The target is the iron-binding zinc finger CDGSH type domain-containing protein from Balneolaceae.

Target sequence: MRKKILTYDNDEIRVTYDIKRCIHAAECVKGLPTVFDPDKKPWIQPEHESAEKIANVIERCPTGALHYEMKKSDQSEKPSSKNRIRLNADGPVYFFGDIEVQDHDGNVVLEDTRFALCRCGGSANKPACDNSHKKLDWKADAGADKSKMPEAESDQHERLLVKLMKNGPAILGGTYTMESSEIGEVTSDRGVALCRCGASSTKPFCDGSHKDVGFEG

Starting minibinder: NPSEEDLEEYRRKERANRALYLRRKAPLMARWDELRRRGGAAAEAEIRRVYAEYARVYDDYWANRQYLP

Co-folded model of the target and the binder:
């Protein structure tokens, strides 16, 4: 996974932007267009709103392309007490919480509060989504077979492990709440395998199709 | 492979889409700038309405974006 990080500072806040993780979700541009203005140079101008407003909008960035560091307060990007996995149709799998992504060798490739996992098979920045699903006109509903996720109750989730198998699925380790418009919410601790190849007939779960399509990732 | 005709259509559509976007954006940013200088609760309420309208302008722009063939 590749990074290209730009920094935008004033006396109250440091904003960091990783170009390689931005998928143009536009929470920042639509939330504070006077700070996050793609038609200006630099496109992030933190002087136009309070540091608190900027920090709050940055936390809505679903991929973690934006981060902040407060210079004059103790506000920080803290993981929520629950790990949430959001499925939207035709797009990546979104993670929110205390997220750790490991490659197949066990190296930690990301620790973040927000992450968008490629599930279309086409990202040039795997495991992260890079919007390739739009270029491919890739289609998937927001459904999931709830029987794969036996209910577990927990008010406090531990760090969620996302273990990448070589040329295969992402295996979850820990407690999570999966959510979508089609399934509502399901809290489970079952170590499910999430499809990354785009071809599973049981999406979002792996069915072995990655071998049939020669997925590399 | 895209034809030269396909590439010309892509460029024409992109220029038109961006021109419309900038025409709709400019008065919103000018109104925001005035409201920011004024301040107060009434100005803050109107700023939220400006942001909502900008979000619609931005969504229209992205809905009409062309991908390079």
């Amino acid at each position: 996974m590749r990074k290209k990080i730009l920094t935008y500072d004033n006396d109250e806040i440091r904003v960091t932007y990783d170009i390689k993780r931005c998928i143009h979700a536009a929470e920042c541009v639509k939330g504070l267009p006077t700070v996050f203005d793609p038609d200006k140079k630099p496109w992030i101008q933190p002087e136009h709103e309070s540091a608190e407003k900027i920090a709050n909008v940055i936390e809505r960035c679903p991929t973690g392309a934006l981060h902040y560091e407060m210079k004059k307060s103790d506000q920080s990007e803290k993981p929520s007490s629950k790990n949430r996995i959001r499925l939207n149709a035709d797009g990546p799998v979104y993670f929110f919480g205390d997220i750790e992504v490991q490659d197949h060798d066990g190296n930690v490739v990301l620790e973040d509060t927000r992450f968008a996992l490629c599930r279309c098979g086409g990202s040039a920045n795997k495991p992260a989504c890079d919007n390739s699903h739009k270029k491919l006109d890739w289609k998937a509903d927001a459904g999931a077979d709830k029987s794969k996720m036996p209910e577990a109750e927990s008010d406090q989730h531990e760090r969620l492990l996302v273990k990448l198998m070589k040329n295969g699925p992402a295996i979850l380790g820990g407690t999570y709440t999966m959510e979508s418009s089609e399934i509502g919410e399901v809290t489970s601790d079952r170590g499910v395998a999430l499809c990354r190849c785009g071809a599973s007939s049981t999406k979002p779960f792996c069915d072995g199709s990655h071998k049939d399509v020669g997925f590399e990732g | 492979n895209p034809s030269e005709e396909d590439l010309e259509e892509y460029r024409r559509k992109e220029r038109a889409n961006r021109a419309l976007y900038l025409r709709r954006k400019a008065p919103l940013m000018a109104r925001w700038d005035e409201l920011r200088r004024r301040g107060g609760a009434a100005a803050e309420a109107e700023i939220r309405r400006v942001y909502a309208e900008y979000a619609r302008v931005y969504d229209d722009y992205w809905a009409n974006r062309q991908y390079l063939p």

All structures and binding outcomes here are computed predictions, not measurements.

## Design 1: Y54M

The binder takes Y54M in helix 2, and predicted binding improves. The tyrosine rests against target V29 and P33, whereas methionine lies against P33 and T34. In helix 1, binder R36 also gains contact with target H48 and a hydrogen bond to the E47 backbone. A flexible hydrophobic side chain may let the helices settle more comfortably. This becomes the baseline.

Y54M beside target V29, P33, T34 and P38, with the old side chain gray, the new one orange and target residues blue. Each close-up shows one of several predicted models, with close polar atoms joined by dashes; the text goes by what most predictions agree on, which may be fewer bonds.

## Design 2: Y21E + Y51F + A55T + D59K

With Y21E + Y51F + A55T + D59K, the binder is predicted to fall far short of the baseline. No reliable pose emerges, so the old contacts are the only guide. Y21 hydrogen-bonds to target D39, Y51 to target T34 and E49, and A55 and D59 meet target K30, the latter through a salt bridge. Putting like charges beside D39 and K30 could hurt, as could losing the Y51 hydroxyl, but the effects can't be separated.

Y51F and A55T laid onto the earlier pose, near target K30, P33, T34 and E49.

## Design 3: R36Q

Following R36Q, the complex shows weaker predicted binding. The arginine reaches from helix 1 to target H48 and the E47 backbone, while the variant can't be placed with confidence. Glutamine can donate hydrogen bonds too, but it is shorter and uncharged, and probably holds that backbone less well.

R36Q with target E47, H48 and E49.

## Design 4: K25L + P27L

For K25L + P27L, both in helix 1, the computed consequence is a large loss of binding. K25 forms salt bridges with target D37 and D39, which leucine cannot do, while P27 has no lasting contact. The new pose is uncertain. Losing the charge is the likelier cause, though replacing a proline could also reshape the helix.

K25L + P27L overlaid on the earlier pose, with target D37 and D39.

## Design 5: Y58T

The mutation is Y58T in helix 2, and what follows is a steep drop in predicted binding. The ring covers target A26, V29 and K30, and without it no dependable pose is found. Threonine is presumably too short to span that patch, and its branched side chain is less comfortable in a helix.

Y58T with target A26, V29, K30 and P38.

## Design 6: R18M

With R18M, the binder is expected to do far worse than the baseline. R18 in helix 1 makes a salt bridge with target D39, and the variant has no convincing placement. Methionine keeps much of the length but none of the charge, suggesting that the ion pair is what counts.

*****

* WHAT YOU ARE ASKED TO DO: Give again only the lines starting at the one that contains "## Design 6: R18M" and running to the end of the data.

* RESPONSE:
## Design 6: R18M

With R18M, the binder is expected to do far worse than the baseline. R18 in helix 1 makes a salt bridge with target D39, and the variant has no convincing placement. Methionine keeps much of the length but none of the charge, suggesting that the ion pair is what counts.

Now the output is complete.